L’une des dames fit signe à l’autre de ne pas achever.

— Oh ! d’un beau sang ! dit Nicolas après avoir attendu vainement la fin de la phrase… Que son père doit être heureux !

— Son père ne l’aime pas, parce que c’est une fille… et qu’il espérait…

Un second coup d’œil de l’une des dames réprima l’indiscrétion de l’autre. En ce moment, le coche s’arrêta devant une prairie au fond de laquelle on apercevait un château. Une barque vint chercher les dames et la jeune fille, qu’une voiture armoriée attendait sur la berge.

— Que je l’embrasse une seconde fois ! dit Nicolas.

On le lui accorda par pitié pour son chagrin, bien que cela parut cette fois quelque peu indiscret. En embrassant la jeune fille, Nicolas tira une fleur du bouquet qu’elle portait, et la mit dans un livre.
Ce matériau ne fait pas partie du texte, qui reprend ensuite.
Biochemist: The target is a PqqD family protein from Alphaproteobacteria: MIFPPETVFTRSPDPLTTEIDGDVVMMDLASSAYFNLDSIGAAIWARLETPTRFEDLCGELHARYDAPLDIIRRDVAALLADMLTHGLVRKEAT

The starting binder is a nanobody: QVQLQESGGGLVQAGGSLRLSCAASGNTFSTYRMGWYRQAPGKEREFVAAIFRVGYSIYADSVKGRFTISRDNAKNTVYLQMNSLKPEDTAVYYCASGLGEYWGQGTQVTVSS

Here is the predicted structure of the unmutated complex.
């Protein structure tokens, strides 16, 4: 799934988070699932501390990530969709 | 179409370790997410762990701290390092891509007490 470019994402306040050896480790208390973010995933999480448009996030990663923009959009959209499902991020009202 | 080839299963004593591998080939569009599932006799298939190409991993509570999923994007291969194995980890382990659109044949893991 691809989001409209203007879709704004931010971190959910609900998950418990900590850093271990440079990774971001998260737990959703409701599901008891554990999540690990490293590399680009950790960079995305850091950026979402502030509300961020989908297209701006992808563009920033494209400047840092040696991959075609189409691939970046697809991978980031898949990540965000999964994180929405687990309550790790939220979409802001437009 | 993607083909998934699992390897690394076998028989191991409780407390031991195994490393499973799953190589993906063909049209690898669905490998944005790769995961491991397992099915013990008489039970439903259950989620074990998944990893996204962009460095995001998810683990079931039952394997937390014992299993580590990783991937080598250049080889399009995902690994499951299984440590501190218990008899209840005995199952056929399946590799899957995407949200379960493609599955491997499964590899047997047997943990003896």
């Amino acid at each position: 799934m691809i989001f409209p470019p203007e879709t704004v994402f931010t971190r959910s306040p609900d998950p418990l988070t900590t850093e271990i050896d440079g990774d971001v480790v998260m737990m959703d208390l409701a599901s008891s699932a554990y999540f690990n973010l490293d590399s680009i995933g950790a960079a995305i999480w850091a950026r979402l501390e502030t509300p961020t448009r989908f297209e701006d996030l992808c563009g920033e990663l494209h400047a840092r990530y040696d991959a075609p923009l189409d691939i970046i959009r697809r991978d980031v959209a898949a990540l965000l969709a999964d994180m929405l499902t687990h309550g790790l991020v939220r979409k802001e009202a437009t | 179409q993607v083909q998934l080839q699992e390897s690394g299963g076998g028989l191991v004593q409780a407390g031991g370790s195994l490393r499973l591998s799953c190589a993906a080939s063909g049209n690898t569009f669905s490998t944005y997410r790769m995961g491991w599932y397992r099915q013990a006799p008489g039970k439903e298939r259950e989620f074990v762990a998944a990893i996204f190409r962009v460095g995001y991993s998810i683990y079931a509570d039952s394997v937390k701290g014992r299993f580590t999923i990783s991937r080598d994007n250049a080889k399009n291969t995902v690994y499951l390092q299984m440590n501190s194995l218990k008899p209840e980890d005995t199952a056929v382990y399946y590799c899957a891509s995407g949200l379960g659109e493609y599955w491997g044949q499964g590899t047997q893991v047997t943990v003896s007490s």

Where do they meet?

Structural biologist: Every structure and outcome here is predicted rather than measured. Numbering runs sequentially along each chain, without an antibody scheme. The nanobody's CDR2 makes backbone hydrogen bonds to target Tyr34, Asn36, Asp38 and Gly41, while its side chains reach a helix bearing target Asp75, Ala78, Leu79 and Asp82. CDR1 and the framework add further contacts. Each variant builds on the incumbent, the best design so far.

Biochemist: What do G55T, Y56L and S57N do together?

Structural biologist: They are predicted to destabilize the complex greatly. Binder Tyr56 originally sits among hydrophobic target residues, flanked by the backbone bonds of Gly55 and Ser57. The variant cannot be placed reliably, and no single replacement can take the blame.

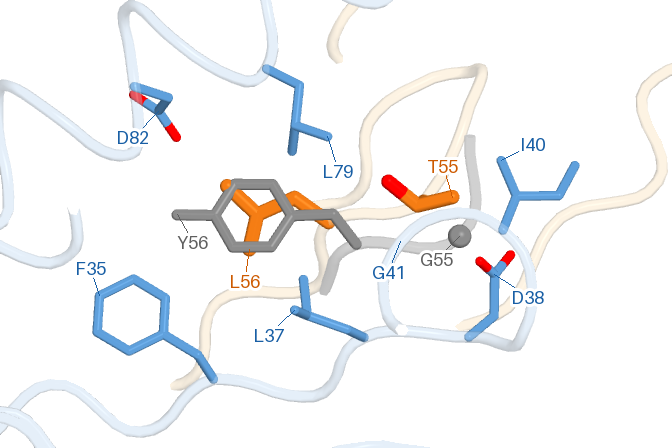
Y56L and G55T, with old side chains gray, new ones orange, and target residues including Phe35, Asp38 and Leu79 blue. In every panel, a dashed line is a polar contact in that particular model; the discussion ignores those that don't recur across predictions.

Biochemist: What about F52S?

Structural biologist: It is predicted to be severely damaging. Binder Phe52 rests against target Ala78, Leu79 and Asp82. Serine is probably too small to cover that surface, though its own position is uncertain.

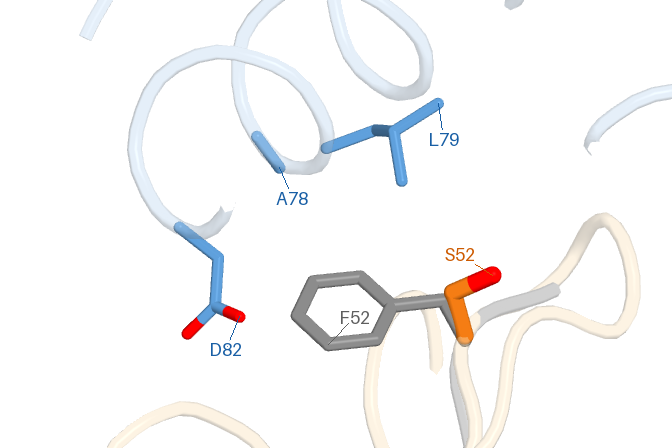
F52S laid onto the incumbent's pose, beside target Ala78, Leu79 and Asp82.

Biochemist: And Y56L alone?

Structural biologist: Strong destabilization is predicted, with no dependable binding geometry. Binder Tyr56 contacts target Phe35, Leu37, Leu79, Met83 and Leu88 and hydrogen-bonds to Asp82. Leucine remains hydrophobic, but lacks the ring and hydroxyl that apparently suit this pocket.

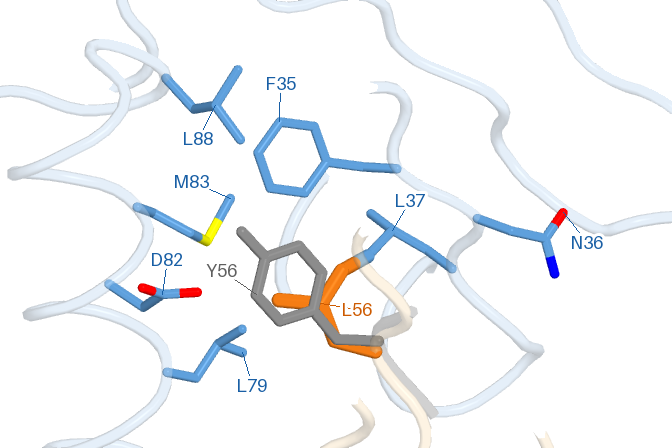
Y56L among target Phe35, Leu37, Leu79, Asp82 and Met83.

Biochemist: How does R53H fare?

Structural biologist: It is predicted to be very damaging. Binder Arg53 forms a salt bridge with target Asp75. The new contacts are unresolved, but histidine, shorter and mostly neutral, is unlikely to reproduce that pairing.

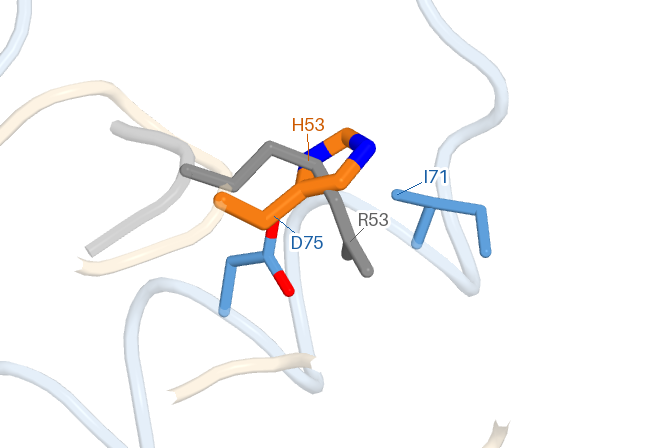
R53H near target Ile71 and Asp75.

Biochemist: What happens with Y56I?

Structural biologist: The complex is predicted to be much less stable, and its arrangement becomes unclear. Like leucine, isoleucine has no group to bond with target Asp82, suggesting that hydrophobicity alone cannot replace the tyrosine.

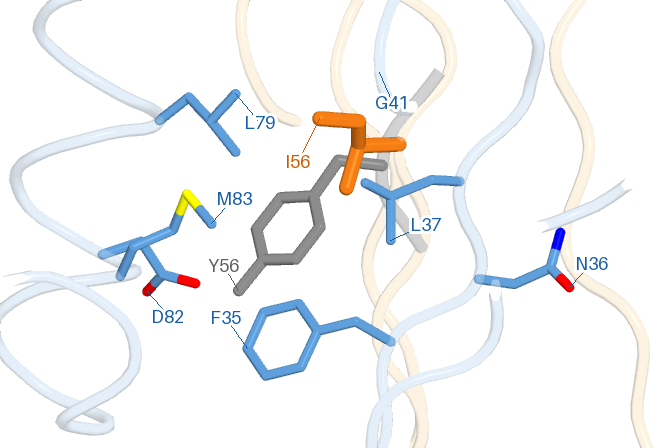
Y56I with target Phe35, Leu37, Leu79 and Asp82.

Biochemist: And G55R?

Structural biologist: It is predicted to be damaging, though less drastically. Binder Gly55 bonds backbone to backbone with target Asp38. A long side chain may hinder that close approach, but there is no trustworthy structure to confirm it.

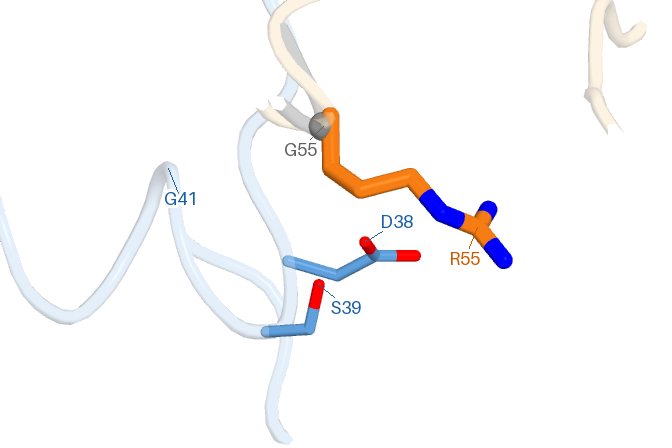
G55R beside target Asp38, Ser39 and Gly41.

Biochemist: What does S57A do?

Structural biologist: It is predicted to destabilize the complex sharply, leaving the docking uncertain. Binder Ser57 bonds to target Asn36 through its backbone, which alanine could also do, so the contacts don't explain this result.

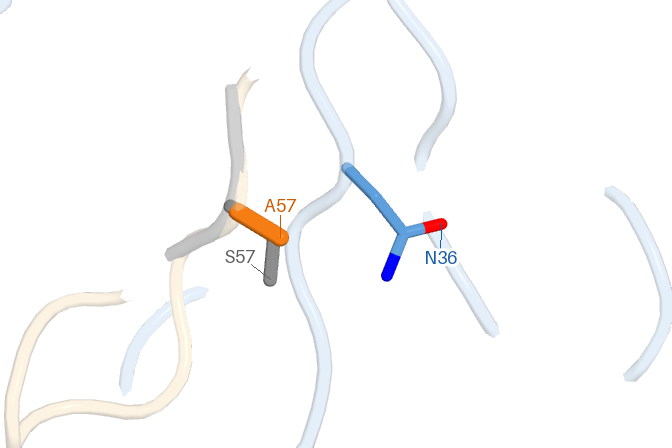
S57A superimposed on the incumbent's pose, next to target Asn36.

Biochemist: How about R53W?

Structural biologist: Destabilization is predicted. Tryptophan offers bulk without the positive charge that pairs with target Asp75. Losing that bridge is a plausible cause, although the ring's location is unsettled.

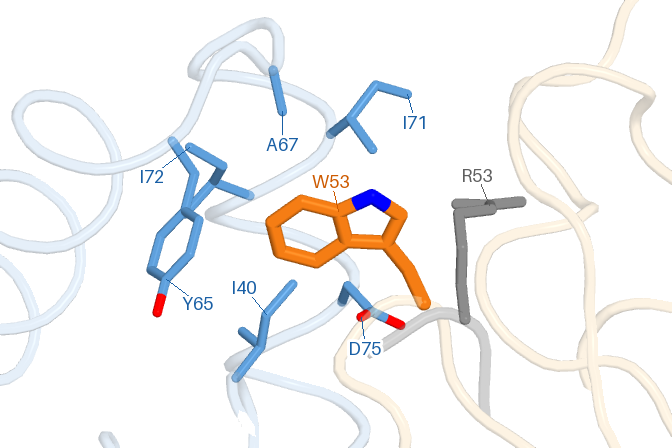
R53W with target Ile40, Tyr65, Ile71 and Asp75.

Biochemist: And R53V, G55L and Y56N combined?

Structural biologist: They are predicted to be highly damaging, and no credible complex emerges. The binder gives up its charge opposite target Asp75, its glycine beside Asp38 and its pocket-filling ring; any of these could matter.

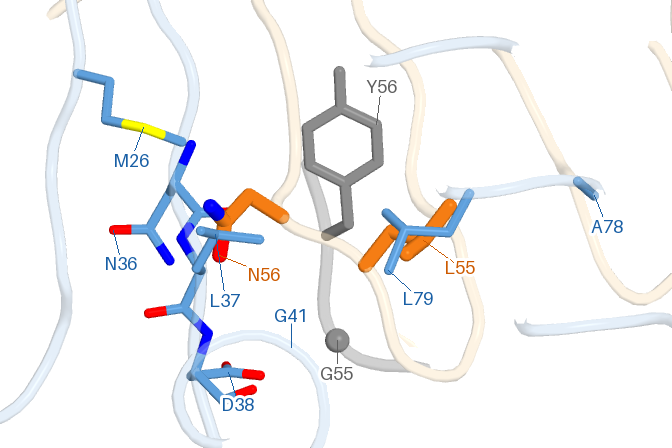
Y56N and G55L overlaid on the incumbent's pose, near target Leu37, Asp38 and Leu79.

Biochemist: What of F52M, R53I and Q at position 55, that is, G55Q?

Le coche avait repris sa marche vers Sens.

— Quel est ce château ? dit. Nicolas à un marinier.

— C’est Courtenay.

Il était donc vrai : la dame inconnue était la célèbre Septimanie, comtesse d’Egmont, la fille de Richelieu, l’épouse d’un prince qui n’avait pas su se donner d’héritier. — Tout s’expliquait dès-lors, et il regretta les récits imprudens qu’il avait faits de cette aventure, car s’en déclarer le héros, ce ne pouvait être ni très honorable ni très prudent. Ce ne fut qu’en 1793 que Nicolas osa raconter le dernier épisode ; le premier avait paru en 1746, mais déguisé de telle manière, qu’on ne pouvait en reconnaître les personnages. De telles aventures étaient fréquentes à cette époque, où elles eurent lieu quelquefois même au consentement des maris, soit dans l’idée de conserver des titres ou des privilèges dans une famille, soit pour empêcher de grands biens d’aller à des collatéraux par suite d’unions stériles.


XI. – ZEFIRE.

Après l’histoire de ce caprice de grande dame, il faudra descendre bien bas dans la foule, il faudra monter bien haut dans les sentimens pour s’expliquer les circonstances bizarres du récit que nous avons à faire. Après la mort de Mme Parangon, nul épisode ne fut plus douloureux dans l’existence de l’écrivain ; et il l’a reproduit lui-même sous la triple forme du roman, du drame et des mémoires. Ceci se rapporte encore à l’époque où, toujours ouvrier compositeur, il n’avait encore publié aucun livre. Il dut sans doute à cette aventure l’idée de l’un de ses premiers ouvrages.